Case Study 2 — China's Digital Yuan: The First Major CBDC
China launched pilot programs for the e-CNY (digital yuan) in 2020 and has gradually expanded them to cover hundreds of millions of users. It is the most advanced CBDC project by a major economy.
How it works
The e-CNY is issued by the People's Bank of China (PBOC). Users download a digital wallet app and can make payments using QR codes or NFC (similar to Apple Pay). The money is a direct liability of the central bank — not a bank deposit.
Why China is doing it
- Financial inclusion: reach people without bank accounts (though China already has high banking penetration)

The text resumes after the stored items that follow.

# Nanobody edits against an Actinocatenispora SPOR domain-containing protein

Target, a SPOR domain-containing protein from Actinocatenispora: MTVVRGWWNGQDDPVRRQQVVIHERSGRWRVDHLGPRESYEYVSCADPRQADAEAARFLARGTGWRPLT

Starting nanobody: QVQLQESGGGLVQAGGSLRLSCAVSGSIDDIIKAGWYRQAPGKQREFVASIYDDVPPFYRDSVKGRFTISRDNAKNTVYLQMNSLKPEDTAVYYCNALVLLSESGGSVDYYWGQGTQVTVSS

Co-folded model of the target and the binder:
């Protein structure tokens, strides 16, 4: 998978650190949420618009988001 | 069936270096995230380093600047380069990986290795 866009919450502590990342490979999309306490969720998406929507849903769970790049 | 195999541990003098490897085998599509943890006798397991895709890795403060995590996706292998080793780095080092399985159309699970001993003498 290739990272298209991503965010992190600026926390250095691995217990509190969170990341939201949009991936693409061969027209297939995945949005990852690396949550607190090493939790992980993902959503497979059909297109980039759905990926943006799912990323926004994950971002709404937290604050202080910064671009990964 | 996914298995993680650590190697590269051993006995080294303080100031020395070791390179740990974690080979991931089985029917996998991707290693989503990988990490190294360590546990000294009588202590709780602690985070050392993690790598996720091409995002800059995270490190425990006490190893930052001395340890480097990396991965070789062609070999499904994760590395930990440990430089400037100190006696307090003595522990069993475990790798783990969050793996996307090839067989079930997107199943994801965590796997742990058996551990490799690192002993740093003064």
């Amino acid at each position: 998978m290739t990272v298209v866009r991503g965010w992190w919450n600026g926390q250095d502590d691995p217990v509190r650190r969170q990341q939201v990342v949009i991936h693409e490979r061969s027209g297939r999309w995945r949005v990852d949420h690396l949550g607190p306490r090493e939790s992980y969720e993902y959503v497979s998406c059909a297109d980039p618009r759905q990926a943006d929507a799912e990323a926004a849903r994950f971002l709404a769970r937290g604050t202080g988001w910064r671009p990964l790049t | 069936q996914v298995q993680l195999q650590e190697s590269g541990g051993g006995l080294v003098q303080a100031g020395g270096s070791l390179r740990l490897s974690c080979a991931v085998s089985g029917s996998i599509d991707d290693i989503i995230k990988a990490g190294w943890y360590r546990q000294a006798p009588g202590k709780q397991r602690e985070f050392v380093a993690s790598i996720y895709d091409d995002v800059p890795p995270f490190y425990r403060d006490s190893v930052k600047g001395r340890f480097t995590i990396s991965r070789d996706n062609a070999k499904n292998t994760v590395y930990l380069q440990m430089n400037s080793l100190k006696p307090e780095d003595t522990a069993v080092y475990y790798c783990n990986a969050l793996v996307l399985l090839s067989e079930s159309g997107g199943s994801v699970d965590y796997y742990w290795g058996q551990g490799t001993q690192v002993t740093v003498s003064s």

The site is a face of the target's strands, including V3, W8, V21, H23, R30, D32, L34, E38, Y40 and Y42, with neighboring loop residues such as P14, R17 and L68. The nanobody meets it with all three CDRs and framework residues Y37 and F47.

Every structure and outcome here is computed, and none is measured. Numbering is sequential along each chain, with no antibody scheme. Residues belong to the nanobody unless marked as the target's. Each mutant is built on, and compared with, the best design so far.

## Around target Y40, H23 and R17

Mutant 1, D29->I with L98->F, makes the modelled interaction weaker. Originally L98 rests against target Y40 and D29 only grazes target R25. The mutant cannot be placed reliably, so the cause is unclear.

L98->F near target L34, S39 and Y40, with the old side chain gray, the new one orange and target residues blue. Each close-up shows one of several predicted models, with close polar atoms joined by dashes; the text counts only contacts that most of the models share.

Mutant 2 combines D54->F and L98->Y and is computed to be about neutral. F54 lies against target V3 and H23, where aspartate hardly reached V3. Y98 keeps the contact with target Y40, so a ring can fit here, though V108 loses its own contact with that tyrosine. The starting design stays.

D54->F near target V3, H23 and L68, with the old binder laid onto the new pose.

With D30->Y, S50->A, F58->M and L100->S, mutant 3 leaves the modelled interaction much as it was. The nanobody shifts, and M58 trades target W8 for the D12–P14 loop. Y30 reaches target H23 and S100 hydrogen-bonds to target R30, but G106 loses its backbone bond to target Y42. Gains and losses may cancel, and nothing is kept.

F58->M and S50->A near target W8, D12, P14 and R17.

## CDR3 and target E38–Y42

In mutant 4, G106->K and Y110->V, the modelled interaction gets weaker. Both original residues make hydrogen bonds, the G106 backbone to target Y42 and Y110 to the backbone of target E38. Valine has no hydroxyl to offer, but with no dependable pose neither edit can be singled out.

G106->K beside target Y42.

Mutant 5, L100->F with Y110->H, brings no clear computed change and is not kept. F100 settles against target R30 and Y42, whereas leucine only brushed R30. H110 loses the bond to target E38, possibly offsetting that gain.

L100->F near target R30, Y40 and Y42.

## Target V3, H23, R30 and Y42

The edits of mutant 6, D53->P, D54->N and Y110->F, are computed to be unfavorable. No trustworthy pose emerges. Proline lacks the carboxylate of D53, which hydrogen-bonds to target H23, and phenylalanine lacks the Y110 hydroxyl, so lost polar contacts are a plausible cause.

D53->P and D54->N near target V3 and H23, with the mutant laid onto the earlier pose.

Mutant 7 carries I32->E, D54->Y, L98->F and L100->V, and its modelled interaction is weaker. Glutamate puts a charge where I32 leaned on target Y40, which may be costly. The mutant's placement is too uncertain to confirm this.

- Reduce dependence on private payment systems: WeChat Pay and Alipay process the vast majority of Chinese digital payments; the CBDC gives the government an alternative
- Monetary policy transmission: the CBDC could enable "programmable money" (e.g., stimulus payments that expire if not spent, targeted subsidies)
- Surveillance: the CBDC gives the government visibility into every transaction — a feature the Chinese government values and that privacy advocates find alarming
- International competition: challenge the dollar's dominance in international payments (ambitious but uncertain)
The economics
The CBDC raises the same questions from §37.3: privacy (the PBOC can see every transaction), disintermediation (if people hold CBDC instead of bank deposits, banks lose funding), and the boundary between government and private finance.
Discussion questions
- Would you use a CBDC that your government could monitor? What privacy tradeoffs are acceptable?
- Could a Chinese CBDC challenge the dollar's reserve-currency status?
- Should the U.S. develop its own CBDC? What are the benefits and risks?